The worst uncertainty belongs to the Omaha Apartments, since the only information I have about them is that they were not standing in 1964. The Park Gate Hotel was also demolished by 1964, but I found an image of a postcard dated in 1910 to show that it must have stood at least that long. Two other buildings with uncertainty help illustrate the calculations: the Chicago Beach Hotel came down sometime in 1946-1950, and the Isabella building came down after 2003 but by 2013. Thus, as of 2014, I can state with certainty that \( { 33 \over 55 } = 60% \) remain standing. But for any year up to 1964, three buildings must be dropped from the calculation, and for 2003-2013, one must be. Details of how I arrived at survival rates of those 55 buildings at the end of decades should make this clear:
This approach, excluding buildings from some calculations but not others, uses all the information available but does not create an obvious bias. (I made extensive tests with simulated data to check for a bias.)
Logistic regression is a common and familiar way to examine correlations between a survival rate as a dependent variable and a variety of independent variables as predictors. In standard regression, the dependent variable is numeric, and the error (or residuals) around the prediction are assumed to follow a Gaussian distribution. In contrast, logistic regression uses a binomial error in order to handle data where the response is not numeric, but either of two states (i.e. standing or demolished). I omit further explanation because many text books, web sites, and statistical packages describe logistic regression. I estimated parameters of the regression, and credible intervals, using a Bayesian procedure in the program lmerBayes in the statistical package R (see the CTFS R Package).
I was interested in how survival rate after 1964 correlated with Condit's quantitative treatment of a book as one predictor, and a building's construction era as another. The model can be written
\( \theta \sim \ln(T) + Y \)
Where \( \theta \) is survival, T is treatment, and Y is construction year, and the symbol \( \sim \) designates that \( \theta \) is modeled as a function of the two other variables. I use the natural log to normalize \ (T \), which by itself was highly skewed (many buildings have very short treatment while a few have much longer).
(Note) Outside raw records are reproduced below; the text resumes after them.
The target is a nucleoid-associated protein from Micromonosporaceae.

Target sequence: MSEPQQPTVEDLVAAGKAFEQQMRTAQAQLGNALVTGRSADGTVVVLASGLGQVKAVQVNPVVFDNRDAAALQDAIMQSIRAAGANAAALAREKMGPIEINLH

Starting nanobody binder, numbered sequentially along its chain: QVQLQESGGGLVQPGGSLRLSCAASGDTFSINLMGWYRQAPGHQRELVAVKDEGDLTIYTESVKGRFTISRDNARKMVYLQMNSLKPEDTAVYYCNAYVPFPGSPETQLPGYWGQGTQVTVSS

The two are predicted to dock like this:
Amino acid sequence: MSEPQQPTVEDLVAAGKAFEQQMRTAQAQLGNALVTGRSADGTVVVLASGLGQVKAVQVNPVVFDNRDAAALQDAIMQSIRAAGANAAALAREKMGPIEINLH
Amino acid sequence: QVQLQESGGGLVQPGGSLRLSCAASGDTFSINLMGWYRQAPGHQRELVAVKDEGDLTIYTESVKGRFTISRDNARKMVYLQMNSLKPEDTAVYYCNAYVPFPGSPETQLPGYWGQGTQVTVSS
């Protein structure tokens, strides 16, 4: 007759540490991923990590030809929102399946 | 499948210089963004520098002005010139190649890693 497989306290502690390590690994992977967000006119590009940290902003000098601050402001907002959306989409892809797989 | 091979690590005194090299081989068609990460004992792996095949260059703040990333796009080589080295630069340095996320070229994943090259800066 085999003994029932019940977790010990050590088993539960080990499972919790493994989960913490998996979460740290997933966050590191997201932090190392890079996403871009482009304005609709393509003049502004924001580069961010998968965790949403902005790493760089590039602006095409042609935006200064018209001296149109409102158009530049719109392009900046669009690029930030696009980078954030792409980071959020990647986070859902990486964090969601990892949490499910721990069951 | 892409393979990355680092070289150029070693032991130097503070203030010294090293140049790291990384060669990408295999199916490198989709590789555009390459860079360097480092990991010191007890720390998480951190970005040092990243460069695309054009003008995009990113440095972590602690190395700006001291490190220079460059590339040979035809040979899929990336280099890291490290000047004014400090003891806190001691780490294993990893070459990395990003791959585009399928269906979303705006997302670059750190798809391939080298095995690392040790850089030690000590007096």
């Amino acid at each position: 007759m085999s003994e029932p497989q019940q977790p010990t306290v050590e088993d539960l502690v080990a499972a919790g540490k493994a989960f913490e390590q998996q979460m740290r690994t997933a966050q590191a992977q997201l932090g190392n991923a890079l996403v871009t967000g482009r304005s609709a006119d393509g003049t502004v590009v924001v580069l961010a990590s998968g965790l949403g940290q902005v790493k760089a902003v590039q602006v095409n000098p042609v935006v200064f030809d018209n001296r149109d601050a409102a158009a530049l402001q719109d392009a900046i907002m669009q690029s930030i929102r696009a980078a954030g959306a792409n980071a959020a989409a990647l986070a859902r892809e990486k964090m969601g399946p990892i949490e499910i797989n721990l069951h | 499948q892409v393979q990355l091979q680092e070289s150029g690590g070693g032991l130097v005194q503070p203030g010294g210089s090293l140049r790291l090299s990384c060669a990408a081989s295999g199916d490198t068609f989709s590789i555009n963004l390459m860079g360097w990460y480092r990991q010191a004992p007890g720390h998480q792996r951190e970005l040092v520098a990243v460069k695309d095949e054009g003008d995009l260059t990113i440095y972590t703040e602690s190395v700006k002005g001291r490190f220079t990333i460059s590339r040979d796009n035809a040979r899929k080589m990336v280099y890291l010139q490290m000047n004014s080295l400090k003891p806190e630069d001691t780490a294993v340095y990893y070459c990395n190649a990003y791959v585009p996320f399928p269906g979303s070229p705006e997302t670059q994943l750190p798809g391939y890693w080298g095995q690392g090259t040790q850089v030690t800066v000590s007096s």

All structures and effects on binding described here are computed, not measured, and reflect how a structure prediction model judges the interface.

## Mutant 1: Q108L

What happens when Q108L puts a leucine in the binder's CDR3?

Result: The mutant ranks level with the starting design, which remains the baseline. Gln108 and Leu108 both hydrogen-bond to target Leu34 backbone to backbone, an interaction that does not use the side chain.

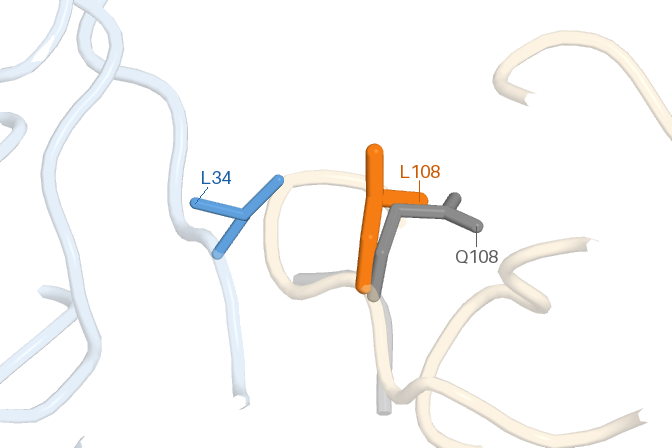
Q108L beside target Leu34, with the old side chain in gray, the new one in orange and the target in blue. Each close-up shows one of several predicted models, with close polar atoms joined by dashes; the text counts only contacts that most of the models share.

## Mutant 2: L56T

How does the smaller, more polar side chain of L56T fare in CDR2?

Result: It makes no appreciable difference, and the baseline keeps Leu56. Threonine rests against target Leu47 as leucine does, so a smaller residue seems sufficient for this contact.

The result of the logistic regression, using 178 buildings built prior to 1910 and whose status in 2014 is known, is
\( logit(\theta) = 0.361 \ln(T) + .0.0503 Y - 94.44 \)
where
\( logit(\theta) = \ln { \theta \over { 1 - \theta } } \)
is the transformation used in logistic regression. This formula produces a predicted survival rate given Condit's treatment T and the year of construction. For example, with \( Y=1890 \) and \( T=1 \) (1 page), the predicted survival is \( \theta = 0.652 \), meaning a building from 1890 to which Condit devoted 1 page had a 65% chance of surviving from 1964-2014. By contrast, with \( T=0.01 \), or one sentence in the text, and the same construction date, the prediction is 26% survival.